- _INSTRUCTIONS FOR THE TASK_:
In the entries below, begin at the line that has "Predicted binding is weaker.", stop after the line that has "In the binder's loop, Leu83", and output those lines exactly with no pictures.

Stored data:
[Start of section]
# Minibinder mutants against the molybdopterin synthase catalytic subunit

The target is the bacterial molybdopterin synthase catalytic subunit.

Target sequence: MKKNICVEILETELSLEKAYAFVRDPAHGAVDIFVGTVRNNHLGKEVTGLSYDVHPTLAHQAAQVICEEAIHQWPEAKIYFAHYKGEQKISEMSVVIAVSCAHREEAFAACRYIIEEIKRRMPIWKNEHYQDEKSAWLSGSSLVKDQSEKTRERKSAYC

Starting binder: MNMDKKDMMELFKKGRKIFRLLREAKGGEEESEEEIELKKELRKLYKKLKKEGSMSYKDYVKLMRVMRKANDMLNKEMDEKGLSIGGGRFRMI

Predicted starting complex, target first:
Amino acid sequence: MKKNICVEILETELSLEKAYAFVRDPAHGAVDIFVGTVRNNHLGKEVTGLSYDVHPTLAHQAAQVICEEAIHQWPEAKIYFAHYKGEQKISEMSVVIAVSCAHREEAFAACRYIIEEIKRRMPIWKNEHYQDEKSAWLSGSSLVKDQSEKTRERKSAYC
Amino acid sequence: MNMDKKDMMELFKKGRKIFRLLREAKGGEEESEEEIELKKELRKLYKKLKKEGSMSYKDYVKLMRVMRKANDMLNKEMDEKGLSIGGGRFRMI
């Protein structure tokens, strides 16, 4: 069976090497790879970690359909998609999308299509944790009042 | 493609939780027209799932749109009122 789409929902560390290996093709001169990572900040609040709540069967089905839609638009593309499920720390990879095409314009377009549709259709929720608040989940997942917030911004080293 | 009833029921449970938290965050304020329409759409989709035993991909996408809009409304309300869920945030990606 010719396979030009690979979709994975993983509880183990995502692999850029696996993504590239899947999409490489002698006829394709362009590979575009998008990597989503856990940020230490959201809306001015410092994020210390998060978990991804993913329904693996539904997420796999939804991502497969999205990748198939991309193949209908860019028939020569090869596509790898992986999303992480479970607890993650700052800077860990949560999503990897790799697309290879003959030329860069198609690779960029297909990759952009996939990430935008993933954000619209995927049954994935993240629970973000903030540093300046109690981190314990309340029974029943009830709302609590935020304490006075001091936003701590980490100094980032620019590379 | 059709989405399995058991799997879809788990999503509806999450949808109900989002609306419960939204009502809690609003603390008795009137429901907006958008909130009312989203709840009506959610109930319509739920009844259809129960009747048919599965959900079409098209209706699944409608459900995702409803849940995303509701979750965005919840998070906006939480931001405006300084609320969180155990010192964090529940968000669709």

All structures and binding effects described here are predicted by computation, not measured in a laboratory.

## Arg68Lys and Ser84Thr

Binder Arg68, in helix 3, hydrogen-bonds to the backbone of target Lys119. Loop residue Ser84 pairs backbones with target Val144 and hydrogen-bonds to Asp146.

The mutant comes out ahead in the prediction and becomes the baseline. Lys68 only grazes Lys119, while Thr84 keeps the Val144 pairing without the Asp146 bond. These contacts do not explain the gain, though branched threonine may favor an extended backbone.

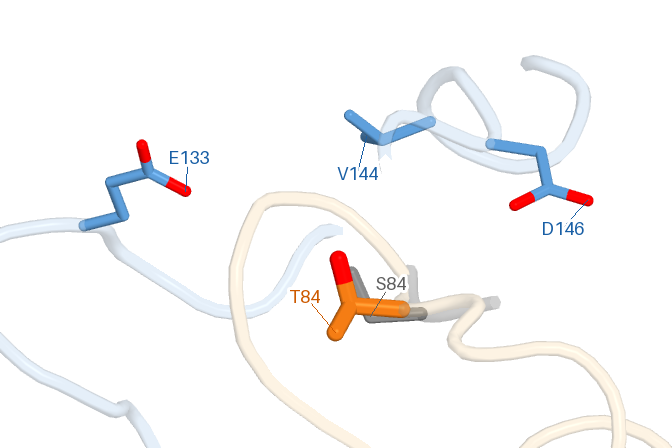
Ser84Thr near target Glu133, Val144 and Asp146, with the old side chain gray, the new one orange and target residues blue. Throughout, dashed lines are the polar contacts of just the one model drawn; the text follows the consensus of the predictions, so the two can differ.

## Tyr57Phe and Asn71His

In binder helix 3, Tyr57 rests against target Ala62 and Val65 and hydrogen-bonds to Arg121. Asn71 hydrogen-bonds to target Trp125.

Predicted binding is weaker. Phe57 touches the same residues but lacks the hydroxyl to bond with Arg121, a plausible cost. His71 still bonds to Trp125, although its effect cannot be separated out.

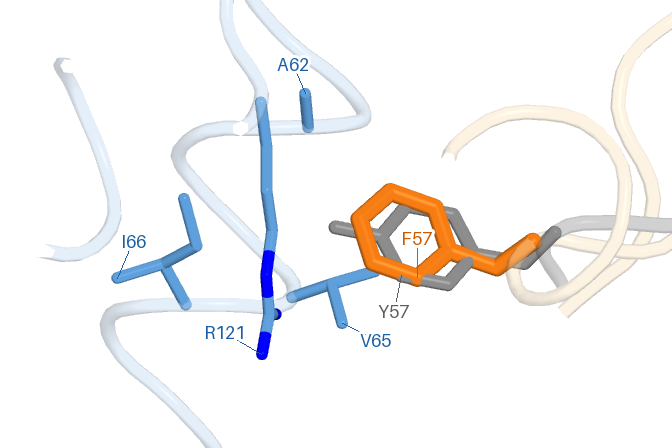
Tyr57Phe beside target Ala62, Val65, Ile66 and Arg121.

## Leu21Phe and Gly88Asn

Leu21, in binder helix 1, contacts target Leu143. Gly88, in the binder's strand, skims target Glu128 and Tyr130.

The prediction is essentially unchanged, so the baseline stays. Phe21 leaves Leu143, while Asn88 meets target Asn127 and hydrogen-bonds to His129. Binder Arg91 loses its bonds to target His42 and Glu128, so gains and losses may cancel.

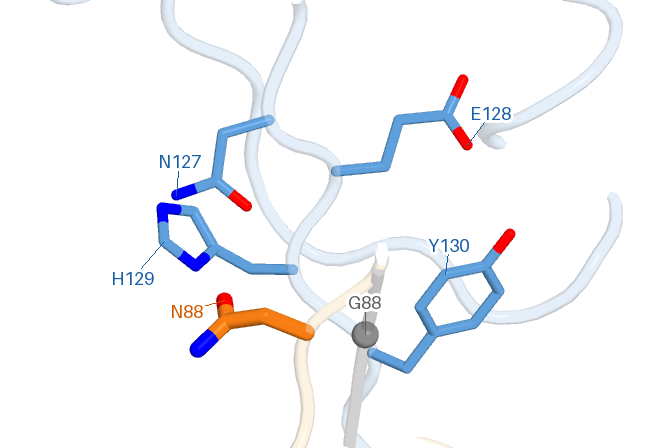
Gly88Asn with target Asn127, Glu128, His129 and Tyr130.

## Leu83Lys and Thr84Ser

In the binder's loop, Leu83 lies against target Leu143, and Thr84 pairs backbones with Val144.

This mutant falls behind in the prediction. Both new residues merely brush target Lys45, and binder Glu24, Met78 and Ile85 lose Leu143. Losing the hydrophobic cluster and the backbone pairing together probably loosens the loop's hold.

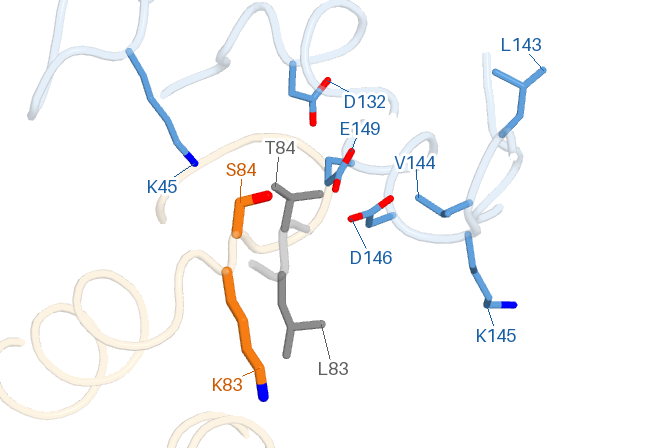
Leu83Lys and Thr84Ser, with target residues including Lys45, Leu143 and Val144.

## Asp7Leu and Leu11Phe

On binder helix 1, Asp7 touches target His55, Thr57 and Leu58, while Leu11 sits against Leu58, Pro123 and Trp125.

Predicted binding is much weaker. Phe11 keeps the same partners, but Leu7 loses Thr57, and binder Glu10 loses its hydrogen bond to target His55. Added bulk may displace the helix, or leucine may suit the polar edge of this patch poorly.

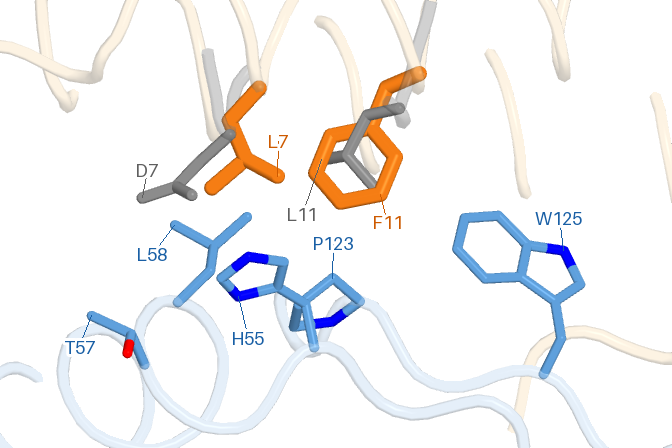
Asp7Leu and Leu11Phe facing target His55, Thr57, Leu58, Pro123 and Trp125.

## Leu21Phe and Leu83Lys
[End of section]
- _RESPONSE_:
Predicted binding is weaker. Phe57 touches the same residues but lacks the hydroxyl to bond with Arg121, a plausible cost. His71 still bonds to Trp125, although its effect cannot be separated out.

Tyr57Phe beside target Ala62, Val65, Ile66 and Arg121.

## Leu21Phe and Gly88Asn

Leu21, in binder helix 1, contacts target Leu143. Gly88, in the binder's strand, skims target Glu128 and Tyr130.

The prediction is essentially unchanged, so the baseline stays. Phe21 leaves Leu143, while Asn88 meets target Asn127 and hydrogen-bonds to His129. Binder Arg91 loses its bonds to target His42 and Glu128, so gains and losses may cancel.

Gly88Asn with target Asn127, Glu128, His129 and Tyr130.

## Leu83Lys and Thr84Ser

In the binder's loop, Leu83 lies against target Leu143, and Thr84 pairs backbones with Val144.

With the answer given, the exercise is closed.